Segment Open

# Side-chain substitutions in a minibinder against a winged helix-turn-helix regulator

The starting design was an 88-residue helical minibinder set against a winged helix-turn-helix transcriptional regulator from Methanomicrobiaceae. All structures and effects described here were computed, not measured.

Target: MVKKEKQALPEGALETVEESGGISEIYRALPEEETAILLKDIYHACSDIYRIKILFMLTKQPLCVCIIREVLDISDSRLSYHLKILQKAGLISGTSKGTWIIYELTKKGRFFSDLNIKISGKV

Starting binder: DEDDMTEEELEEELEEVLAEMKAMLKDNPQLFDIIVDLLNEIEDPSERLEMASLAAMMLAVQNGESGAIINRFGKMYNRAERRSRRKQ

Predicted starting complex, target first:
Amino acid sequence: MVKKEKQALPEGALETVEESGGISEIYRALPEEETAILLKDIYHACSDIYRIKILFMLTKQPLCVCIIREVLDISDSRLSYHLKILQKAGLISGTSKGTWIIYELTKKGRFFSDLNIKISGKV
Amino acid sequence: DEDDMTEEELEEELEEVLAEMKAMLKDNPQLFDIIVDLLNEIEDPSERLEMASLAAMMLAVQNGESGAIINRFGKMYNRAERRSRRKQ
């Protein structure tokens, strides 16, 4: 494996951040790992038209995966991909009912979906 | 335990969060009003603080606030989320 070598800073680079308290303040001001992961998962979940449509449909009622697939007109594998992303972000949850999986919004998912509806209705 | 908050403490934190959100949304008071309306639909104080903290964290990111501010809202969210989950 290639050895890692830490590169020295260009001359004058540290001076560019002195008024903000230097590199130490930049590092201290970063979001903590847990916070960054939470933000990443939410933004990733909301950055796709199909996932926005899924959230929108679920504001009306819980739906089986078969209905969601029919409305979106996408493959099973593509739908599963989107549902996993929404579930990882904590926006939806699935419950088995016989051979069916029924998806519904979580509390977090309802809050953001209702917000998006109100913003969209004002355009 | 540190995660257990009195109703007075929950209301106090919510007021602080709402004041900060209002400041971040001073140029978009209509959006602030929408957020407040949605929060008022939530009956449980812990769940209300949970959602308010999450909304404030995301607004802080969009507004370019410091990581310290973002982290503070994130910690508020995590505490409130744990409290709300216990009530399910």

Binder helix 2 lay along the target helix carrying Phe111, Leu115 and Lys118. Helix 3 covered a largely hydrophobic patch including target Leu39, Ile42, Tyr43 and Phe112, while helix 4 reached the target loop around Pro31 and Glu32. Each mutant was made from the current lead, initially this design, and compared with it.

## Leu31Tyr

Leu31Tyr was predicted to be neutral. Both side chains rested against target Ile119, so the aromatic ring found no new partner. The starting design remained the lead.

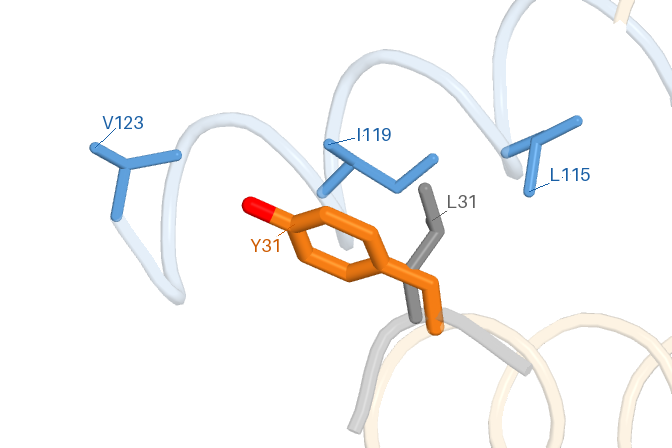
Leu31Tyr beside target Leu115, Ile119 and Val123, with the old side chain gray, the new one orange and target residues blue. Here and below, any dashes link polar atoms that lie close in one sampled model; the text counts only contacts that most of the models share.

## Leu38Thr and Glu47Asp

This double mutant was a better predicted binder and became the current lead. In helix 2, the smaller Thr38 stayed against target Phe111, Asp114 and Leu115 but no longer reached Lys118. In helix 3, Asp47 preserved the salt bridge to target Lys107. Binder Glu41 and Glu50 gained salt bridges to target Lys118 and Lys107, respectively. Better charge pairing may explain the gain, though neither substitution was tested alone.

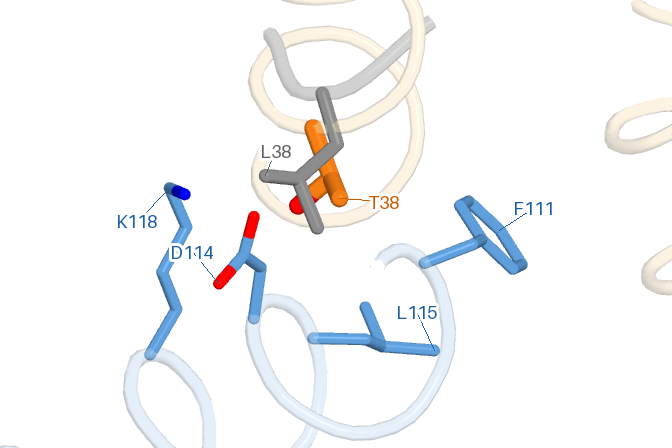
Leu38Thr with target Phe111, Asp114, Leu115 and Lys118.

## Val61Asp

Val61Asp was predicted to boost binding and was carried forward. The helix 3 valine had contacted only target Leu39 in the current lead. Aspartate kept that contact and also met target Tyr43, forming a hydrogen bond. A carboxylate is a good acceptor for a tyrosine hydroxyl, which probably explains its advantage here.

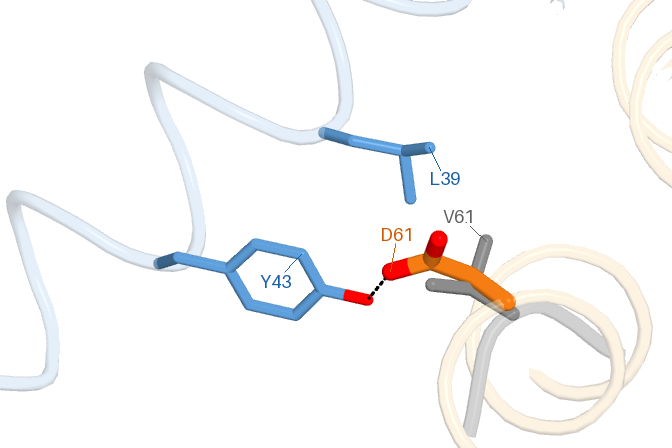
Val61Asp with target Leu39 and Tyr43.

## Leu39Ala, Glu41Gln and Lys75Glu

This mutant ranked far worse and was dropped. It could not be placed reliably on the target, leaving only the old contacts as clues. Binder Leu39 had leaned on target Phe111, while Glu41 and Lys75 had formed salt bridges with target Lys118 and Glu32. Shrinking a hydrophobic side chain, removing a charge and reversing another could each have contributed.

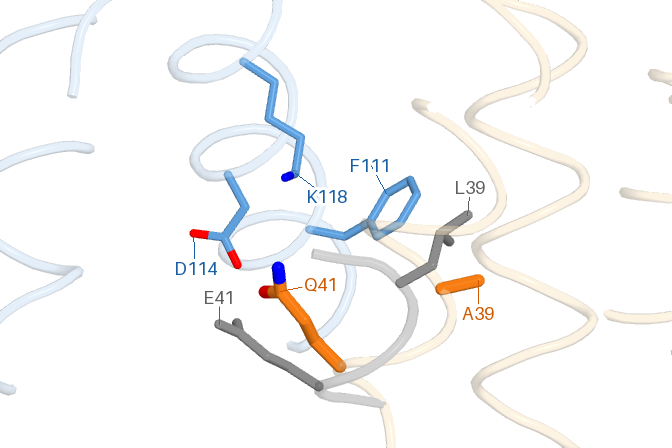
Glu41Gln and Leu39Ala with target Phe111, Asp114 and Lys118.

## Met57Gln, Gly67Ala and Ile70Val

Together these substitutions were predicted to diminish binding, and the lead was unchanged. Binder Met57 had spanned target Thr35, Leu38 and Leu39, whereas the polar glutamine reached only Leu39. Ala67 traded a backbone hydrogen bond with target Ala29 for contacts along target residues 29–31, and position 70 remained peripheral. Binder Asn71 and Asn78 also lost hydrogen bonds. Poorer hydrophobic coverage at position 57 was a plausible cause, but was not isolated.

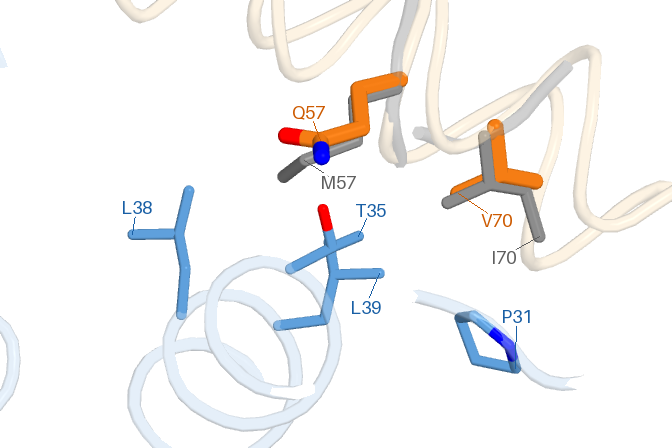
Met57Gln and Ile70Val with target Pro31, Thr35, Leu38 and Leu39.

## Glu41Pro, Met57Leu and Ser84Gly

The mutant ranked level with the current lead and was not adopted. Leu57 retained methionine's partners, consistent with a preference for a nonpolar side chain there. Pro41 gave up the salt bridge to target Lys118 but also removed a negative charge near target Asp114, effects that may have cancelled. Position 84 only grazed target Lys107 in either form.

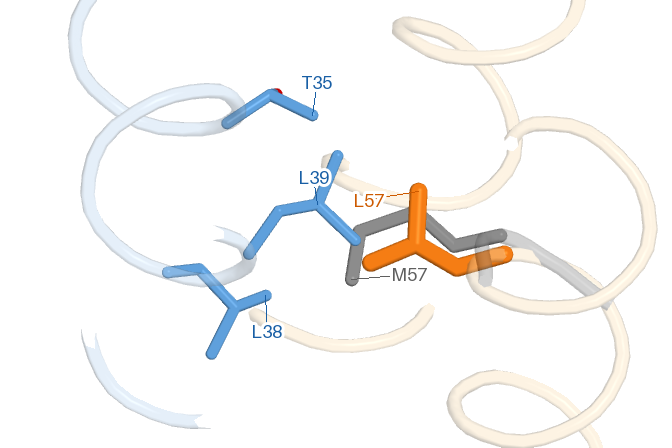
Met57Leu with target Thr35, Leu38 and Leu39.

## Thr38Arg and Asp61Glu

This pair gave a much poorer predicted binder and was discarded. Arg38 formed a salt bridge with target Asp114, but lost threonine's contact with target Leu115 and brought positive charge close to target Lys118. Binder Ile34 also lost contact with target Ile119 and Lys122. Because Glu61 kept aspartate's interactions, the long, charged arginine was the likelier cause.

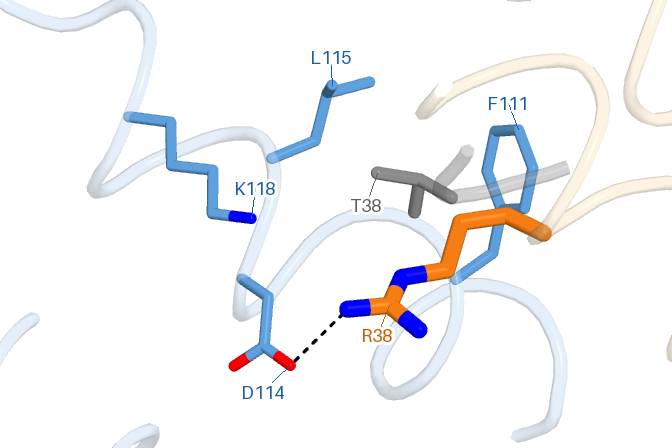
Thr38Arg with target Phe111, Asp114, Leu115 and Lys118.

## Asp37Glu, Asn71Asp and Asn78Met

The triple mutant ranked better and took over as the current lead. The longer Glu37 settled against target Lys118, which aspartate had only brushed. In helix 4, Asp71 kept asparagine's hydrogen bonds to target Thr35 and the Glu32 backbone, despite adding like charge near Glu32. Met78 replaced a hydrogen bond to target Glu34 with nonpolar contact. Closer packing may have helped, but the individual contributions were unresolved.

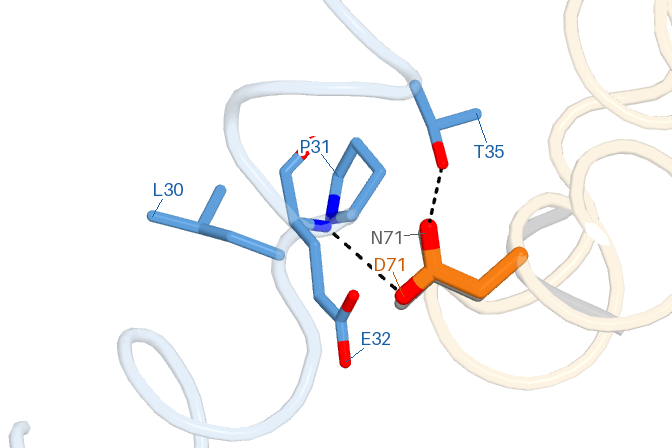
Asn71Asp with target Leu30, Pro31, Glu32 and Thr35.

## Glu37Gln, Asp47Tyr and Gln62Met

Segment Closed

> _TASK DETAILS_
Only one stretch of the material above is wanted: the line containing "This double mutant" through the line containing "## Val61Asp". Restate it word for word, minus the pictures.

> _WRITTEN RESPONSE_
This double mutant was a better predicted binder and became the current lead. In helix 2, the smaller Thr38 stayed against target Phe111, Asp114 and Leu115 but no longer reached Lys118. In helix 3, Asp47 preserved the salt bridge to target Lys107. Binder Glu41 and Glu50 gained salt bridges to target Lys118 and Lys107, respectively. Better charge pairing may explain the gain, though neither substitution was tested alone.

Leu38Thr with target Phe111, Asp114, Leu115 and Lys118.

## Val61Asp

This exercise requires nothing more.